Use the entries below and reproduce exactly the lines from the one containing "The target was" down to the one containing "Predicted complex (target, then", both of them included.

[Entries taken from a collection]

———

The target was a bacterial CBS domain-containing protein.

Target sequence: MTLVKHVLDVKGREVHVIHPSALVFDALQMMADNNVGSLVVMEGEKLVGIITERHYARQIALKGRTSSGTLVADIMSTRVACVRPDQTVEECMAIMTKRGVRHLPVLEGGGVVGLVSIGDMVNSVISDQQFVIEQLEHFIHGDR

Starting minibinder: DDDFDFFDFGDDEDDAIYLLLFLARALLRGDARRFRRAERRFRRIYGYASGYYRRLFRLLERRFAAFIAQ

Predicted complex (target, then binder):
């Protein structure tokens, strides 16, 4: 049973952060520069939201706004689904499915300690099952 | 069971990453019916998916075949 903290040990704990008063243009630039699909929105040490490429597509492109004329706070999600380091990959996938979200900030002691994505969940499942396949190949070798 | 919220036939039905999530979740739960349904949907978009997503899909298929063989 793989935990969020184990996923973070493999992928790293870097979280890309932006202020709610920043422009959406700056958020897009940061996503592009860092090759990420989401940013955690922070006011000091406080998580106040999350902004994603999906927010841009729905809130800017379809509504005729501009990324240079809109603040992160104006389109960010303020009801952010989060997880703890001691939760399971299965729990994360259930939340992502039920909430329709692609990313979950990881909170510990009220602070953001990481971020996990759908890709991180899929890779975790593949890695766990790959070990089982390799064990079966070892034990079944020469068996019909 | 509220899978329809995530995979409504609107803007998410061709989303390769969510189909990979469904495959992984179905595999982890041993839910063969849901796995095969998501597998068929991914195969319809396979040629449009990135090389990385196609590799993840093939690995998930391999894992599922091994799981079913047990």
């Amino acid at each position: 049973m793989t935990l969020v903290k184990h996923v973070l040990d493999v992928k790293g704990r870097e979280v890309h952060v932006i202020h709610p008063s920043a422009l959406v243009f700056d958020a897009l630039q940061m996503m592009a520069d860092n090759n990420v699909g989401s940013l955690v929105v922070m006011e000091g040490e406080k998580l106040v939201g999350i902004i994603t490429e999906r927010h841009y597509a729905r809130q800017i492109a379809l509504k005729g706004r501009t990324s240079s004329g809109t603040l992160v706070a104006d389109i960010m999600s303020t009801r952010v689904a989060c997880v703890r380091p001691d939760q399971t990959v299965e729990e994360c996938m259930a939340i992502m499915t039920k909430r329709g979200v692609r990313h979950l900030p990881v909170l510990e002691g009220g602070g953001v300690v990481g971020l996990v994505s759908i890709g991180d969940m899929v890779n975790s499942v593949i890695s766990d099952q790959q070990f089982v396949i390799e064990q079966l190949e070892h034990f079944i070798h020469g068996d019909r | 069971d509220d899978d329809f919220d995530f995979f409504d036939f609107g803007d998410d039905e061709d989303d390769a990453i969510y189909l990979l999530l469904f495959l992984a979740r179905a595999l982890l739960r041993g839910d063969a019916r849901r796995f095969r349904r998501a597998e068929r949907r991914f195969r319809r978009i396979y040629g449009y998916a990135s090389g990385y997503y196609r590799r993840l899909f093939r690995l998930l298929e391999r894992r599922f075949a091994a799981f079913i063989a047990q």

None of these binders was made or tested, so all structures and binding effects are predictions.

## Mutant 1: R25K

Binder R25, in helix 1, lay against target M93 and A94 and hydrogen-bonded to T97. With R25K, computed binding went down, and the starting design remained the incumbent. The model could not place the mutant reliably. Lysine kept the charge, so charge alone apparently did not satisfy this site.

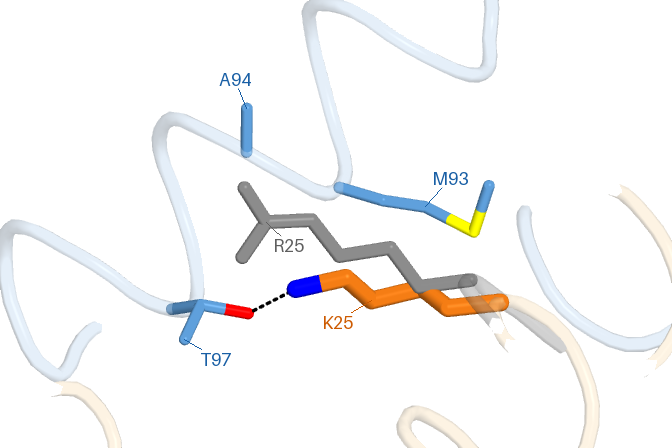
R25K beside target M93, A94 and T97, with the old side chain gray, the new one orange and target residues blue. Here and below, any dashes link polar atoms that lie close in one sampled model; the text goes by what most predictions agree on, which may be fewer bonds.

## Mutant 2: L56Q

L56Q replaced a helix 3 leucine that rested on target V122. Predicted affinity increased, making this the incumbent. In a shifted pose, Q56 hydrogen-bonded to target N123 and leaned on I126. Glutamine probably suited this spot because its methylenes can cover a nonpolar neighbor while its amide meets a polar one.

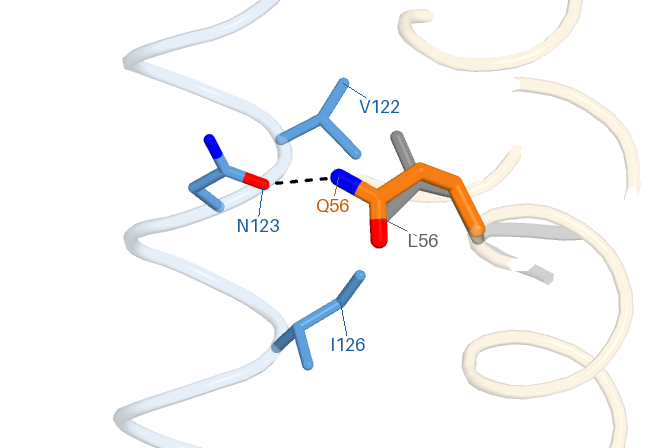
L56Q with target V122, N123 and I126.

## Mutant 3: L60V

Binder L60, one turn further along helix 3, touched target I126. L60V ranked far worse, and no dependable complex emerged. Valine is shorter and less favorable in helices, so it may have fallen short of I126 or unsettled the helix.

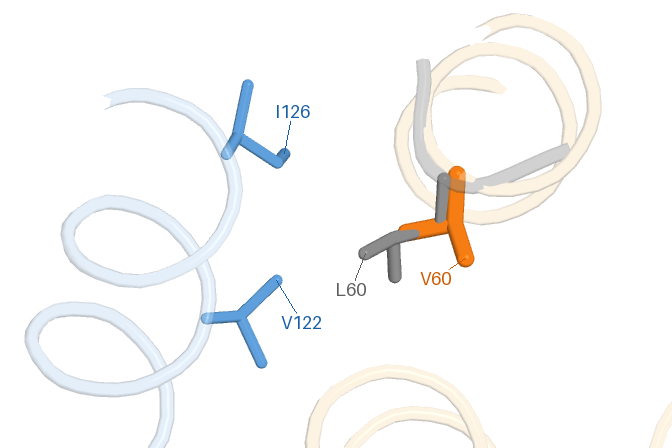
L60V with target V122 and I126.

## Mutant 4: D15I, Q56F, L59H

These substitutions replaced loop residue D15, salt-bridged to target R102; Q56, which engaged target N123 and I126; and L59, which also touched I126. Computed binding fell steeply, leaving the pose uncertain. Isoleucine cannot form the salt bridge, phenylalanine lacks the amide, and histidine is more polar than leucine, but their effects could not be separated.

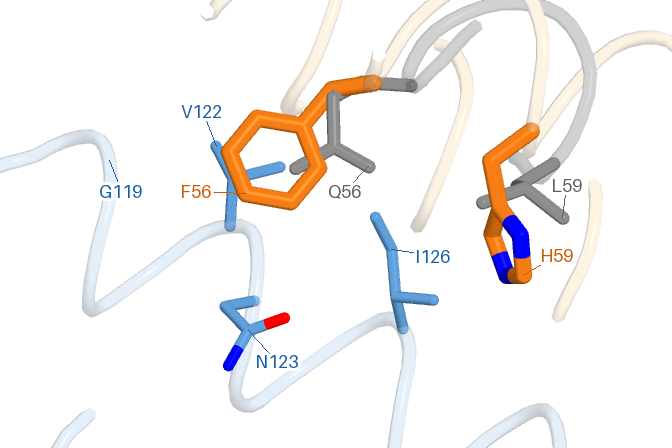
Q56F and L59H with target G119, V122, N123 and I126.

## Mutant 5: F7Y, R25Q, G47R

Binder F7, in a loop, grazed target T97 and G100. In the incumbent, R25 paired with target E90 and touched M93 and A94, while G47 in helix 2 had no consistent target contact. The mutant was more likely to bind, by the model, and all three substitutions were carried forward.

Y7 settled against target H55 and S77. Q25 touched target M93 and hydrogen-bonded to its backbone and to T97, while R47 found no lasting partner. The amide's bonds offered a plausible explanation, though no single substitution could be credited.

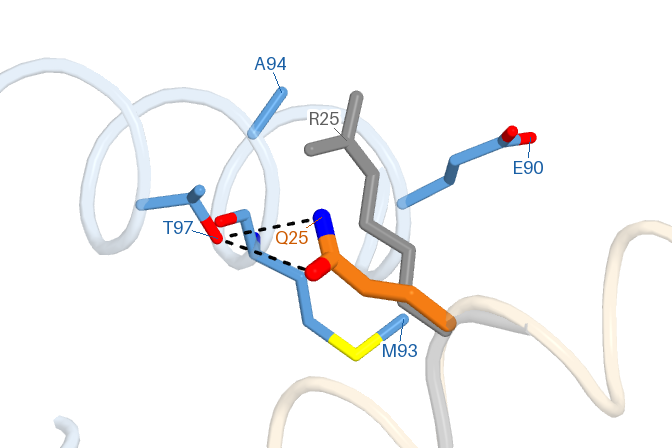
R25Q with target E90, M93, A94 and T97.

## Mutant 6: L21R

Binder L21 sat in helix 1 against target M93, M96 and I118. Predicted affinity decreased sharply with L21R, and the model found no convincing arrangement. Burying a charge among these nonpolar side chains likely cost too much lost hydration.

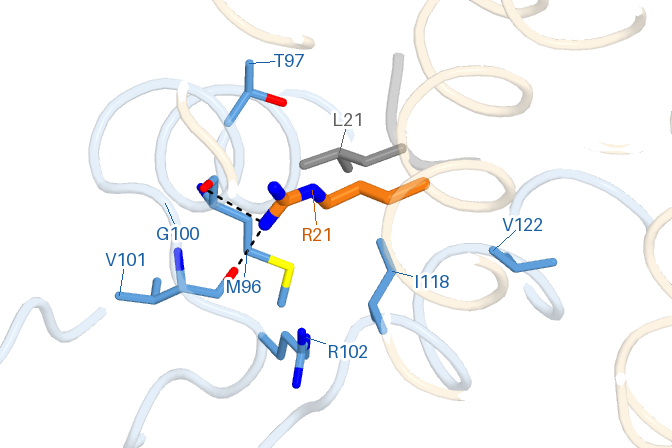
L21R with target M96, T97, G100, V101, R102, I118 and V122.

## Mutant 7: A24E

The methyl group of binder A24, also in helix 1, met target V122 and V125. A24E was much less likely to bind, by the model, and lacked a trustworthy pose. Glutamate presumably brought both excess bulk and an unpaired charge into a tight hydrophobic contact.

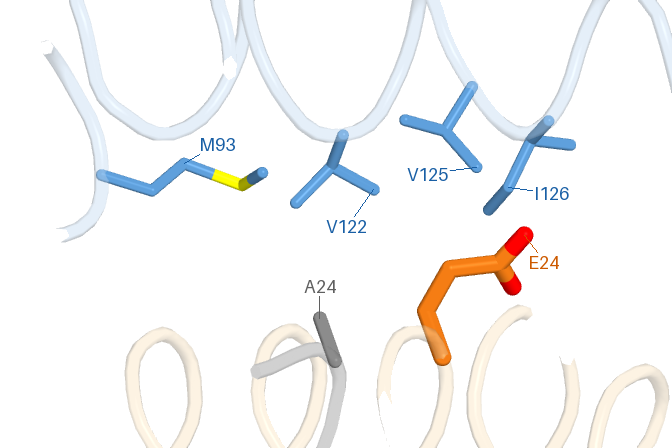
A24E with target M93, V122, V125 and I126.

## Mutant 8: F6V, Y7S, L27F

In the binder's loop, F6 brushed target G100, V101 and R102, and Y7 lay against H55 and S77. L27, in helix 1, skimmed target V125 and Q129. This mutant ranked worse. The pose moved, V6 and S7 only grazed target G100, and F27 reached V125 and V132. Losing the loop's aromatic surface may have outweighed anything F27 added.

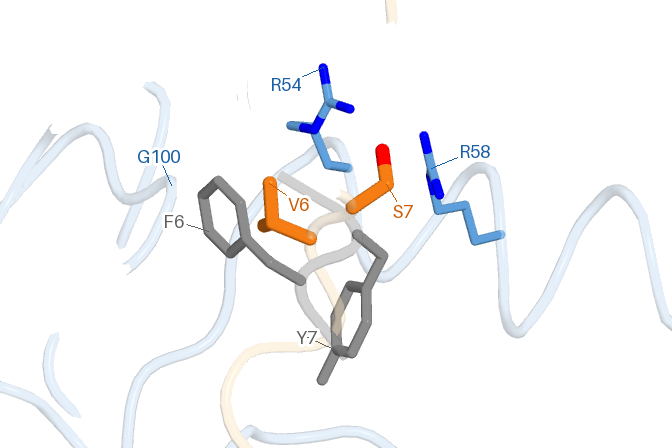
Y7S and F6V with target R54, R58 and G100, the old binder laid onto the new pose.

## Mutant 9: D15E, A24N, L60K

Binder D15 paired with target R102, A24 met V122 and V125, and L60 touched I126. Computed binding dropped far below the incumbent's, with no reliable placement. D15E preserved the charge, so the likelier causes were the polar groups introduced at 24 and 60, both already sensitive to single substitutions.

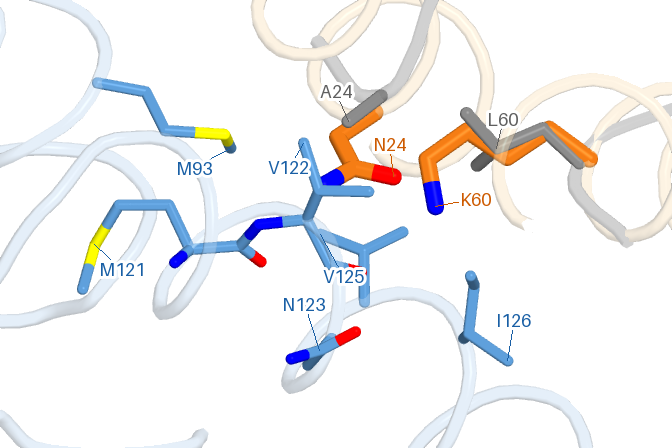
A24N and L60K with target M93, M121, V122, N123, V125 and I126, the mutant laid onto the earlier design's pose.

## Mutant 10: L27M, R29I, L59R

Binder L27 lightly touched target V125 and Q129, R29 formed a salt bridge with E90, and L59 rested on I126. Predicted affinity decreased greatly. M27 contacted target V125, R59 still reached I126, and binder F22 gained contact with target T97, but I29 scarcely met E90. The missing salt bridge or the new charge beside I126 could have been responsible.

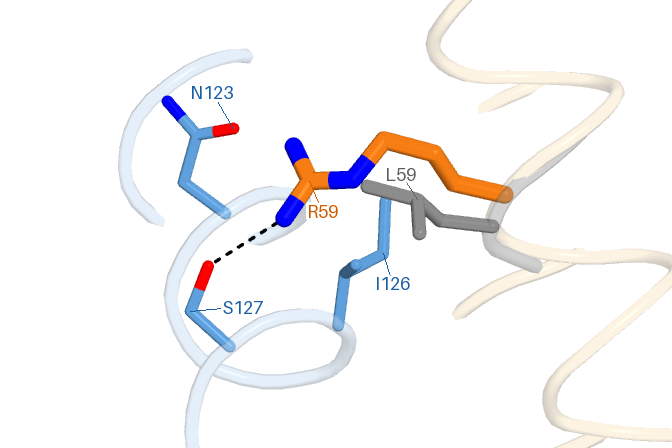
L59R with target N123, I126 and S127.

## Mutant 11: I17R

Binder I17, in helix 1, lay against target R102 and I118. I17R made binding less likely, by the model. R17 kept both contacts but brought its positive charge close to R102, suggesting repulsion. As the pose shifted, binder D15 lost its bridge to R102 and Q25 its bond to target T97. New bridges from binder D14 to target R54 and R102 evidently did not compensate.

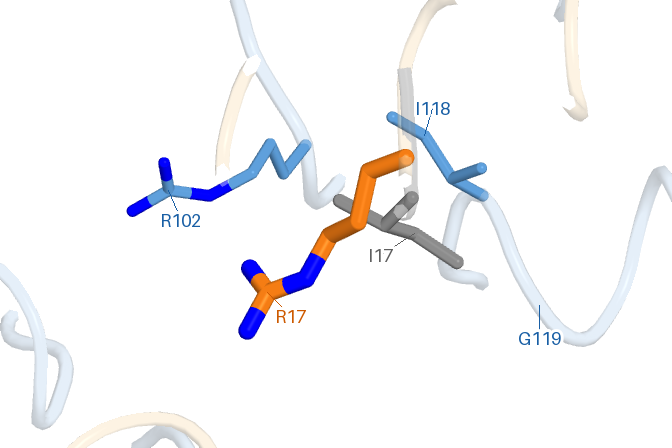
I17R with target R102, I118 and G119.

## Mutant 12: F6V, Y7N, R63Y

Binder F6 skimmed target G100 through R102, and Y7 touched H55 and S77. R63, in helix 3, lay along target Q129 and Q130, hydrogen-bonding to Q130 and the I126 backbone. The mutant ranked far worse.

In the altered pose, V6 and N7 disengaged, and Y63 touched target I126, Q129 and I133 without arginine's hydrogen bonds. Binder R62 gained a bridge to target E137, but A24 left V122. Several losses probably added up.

———

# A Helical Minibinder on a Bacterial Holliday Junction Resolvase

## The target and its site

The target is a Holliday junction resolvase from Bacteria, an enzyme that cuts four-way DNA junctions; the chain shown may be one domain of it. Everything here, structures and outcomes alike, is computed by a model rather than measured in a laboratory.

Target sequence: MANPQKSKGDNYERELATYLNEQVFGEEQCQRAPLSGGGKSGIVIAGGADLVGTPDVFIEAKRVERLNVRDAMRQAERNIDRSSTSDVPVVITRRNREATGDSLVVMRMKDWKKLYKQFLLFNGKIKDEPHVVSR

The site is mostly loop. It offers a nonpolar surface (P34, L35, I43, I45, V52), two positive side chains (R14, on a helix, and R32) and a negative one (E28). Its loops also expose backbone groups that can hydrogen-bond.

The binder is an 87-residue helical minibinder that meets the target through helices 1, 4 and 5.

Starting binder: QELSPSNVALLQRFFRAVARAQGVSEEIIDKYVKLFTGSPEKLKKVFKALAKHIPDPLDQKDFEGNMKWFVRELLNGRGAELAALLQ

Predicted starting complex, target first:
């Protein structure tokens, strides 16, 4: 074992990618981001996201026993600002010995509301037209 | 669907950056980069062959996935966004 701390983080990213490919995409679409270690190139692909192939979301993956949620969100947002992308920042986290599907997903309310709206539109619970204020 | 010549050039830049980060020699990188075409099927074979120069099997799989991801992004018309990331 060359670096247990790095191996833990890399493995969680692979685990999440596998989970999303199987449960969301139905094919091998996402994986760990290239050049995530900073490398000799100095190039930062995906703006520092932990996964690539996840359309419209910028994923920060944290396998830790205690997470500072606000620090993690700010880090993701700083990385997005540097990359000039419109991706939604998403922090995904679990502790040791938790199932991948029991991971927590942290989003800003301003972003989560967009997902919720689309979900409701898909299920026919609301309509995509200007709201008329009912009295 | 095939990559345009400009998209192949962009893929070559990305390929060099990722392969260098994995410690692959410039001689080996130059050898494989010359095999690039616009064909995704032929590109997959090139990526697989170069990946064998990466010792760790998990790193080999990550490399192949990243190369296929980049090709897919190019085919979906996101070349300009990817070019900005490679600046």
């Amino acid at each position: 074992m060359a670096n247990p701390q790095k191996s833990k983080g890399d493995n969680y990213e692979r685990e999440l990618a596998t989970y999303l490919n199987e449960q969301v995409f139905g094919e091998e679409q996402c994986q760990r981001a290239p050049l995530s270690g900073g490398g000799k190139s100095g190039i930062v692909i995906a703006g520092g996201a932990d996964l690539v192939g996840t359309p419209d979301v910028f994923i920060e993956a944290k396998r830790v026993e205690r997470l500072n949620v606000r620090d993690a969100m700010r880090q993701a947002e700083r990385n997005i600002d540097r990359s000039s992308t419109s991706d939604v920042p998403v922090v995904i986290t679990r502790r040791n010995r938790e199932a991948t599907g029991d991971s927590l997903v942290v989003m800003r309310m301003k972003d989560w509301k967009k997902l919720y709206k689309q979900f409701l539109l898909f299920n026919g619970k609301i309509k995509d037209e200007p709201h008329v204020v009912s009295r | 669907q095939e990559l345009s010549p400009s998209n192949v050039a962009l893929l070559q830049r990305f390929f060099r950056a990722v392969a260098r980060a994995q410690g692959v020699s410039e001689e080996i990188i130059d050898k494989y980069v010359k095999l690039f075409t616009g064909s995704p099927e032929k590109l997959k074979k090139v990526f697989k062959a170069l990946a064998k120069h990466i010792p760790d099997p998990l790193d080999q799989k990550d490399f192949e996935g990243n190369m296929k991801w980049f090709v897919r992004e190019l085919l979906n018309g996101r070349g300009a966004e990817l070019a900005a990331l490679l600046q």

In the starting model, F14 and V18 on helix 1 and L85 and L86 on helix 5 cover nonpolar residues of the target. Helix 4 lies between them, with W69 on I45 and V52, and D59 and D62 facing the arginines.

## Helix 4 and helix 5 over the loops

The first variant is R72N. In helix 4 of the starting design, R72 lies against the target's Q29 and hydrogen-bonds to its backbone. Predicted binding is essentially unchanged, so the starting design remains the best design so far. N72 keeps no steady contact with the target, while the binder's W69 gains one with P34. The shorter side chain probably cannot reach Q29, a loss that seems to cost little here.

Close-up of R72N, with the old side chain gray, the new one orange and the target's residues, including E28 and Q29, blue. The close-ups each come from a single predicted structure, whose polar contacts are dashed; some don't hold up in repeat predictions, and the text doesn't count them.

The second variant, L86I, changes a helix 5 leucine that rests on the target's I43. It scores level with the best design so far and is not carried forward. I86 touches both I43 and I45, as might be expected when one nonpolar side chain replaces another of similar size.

———

▶ **Solution to this problem**
The target was a bacterial CBS domain-containing protein.

Target sequence: MTLVKHVLDVKGREVHVIHPSALVFDALQMMADNNVGSLVVMEGEKLVGIITERHYARQIALKGRTSSGTLVADIMSTRVACVRPDQTVEECMAIMTKRGVRHLPVLEGGGVVGLVSIGDMVNSVISDQQFVIEQLEHFIHGDR

Starting minibinder: DDDFDFFDFGDDEDDAIYLLLFLARALLRGDARRFRRAERRFRRIYGYASGYYRRLFRLLERRFAAFIAQ

Predicted complex (target, then binder):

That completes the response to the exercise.